* _Extracted data_

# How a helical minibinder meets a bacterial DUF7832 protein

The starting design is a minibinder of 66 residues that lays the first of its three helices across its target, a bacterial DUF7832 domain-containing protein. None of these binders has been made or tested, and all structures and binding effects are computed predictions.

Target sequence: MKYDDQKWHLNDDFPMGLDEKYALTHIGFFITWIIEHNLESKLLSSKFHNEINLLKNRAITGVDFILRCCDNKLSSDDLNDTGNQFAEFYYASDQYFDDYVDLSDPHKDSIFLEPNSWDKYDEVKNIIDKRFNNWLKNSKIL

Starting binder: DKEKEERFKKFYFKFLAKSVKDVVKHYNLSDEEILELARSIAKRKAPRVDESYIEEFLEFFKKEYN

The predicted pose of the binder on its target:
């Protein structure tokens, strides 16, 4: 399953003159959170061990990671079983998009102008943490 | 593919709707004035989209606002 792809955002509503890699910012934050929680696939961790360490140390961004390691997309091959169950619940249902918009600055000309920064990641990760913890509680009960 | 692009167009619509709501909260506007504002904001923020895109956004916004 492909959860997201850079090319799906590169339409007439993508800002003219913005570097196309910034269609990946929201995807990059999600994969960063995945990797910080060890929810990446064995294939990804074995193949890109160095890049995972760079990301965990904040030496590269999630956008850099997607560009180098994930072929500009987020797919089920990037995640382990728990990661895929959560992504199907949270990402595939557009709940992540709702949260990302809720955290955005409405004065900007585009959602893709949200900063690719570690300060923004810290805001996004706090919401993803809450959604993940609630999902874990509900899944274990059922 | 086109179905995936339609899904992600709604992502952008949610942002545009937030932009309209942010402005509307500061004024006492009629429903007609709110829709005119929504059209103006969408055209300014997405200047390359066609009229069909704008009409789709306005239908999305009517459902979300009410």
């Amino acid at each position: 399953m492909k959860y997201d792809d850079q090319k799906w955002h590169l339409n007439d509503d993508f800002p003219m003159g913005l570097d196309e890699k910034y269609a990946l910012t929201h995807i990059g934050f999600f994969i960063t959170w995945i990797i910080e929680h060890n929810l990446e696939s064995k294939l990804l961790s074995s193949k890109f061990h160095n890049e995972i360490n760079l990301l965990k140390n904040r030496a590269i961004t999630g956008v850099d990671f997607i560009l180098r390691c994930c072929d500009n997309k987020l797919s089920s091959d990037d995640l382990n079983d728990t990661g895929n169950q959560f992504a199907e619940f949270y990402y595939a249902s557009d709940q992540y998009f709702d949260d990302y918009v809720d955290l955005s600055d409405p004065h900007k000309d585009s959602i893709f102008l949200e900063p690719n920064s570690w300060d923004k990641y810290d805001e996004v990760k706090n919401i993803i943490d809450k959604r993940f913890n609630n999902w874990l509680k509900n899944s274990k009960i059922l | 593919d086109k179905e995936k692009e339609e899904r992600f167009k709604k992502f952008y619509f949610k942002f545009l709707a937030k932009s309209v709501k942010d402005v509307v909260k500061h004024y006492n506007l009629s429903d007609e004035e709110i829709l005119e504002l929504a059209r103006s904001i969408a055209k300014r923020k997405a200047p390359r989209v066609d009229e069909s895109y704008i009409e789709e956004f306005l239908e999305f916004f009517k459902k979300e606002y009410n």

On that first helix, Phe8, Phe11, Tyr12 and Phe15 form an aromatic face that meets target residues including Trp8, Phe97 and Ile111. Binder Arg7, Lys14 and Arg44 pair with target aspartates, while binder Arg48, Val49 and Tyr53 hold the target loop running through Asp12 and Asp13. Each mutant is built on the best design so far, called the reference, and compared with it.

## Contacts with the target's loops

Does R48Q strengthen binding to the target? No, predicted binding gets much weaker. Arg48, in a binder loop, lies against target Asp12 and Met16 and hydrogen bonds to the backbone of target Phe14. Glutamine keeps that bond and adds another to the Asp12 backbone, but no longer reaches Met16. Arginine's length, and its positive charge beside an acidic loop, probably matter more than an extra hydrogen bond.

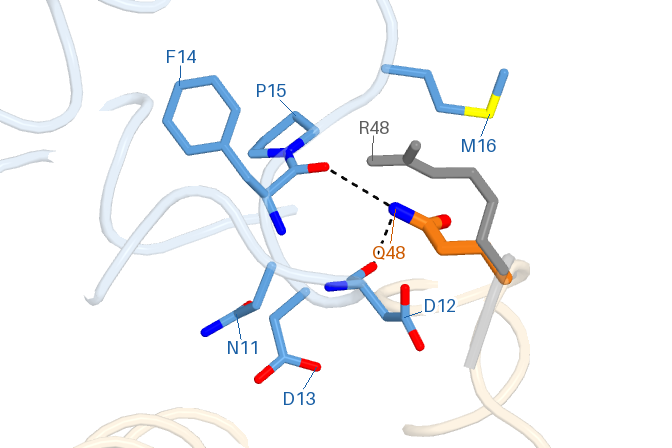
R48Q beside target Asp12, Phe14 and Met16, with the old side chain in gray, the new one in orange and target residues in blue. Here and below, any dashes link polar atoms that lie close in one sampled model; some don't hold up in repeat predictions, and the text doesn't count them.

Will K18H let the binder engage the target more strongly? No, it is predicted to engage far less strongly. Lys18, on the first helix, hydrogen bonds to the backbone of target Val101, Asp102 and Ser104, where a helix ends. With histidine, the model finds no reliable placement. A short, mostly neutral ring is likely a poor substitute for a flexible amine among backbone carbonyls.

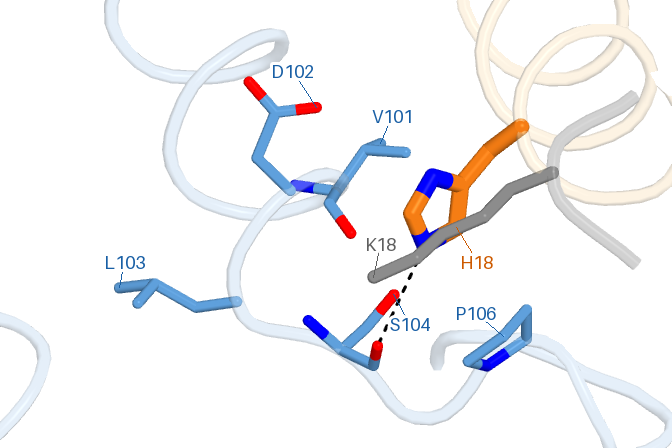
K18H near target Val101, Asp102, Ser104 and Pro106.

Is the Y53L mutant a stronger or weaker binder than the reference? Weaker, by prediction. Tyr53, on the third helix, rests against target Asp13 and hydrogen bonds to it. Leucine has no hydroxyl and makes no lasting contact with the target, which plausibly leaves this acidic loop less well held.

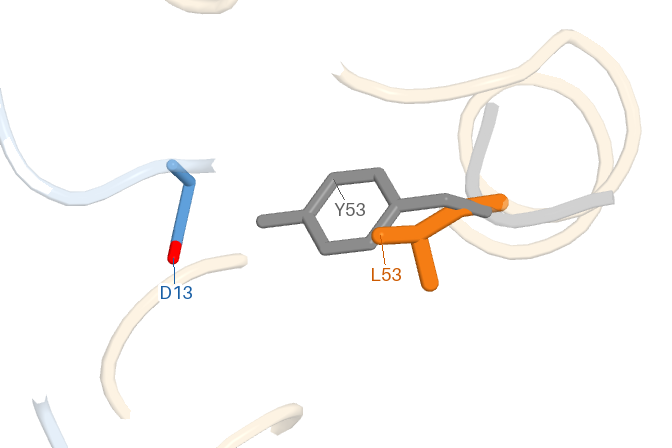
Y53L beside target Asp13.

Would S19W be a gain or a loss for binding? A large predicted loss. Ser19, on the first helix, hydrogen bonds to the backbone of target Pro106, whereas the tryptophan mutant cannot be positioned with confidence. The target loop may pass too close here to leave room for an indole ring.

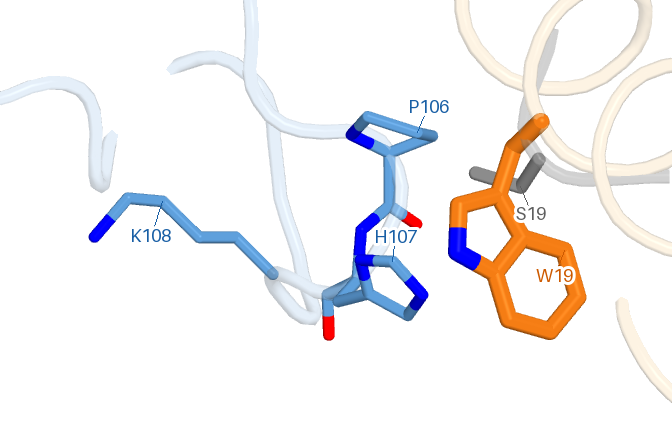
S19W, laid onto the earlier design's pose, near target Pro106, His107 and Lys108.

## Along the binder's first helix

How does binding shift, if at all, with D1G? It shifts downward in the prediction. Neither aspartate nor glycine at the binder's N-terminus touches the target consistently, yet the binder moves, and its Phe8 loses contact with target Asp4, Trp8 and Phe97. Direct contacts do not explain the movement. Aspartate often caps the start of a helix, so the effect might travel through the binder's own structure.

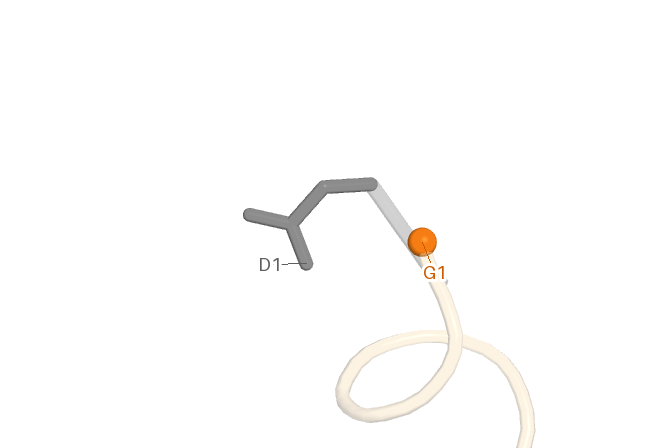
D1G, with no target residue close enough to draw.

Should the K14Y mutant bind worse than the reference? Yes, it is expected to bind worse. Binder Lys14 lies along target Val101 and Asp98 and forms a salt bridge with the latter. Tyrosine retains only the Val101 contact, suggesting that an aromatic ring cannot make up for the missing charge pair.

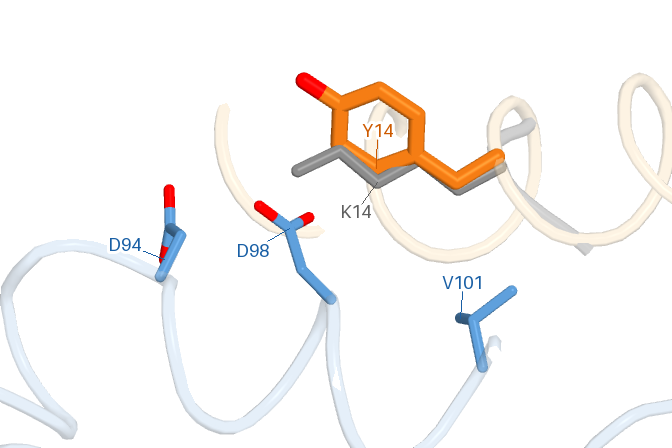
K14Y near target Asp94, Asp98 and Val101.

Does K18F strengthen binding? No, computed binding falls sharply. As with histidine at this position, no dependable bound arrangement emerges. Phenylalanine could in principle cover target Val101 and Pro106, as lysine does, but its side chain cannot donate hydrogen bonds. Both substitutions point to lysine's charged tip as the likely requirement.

* _Work item_
Match on "minibinder": copy every line in the records that has it.

* _Result of this task_
# How a helical minibinder meets a bacterial DUF7832 protein
The starting design is a minibinder of 66 residues that lays the first of its three helices across its target, a bacterial DUF7832 domain-containing protein. None of these binders has been made or tested, and all structures and binding effects are computed predictions.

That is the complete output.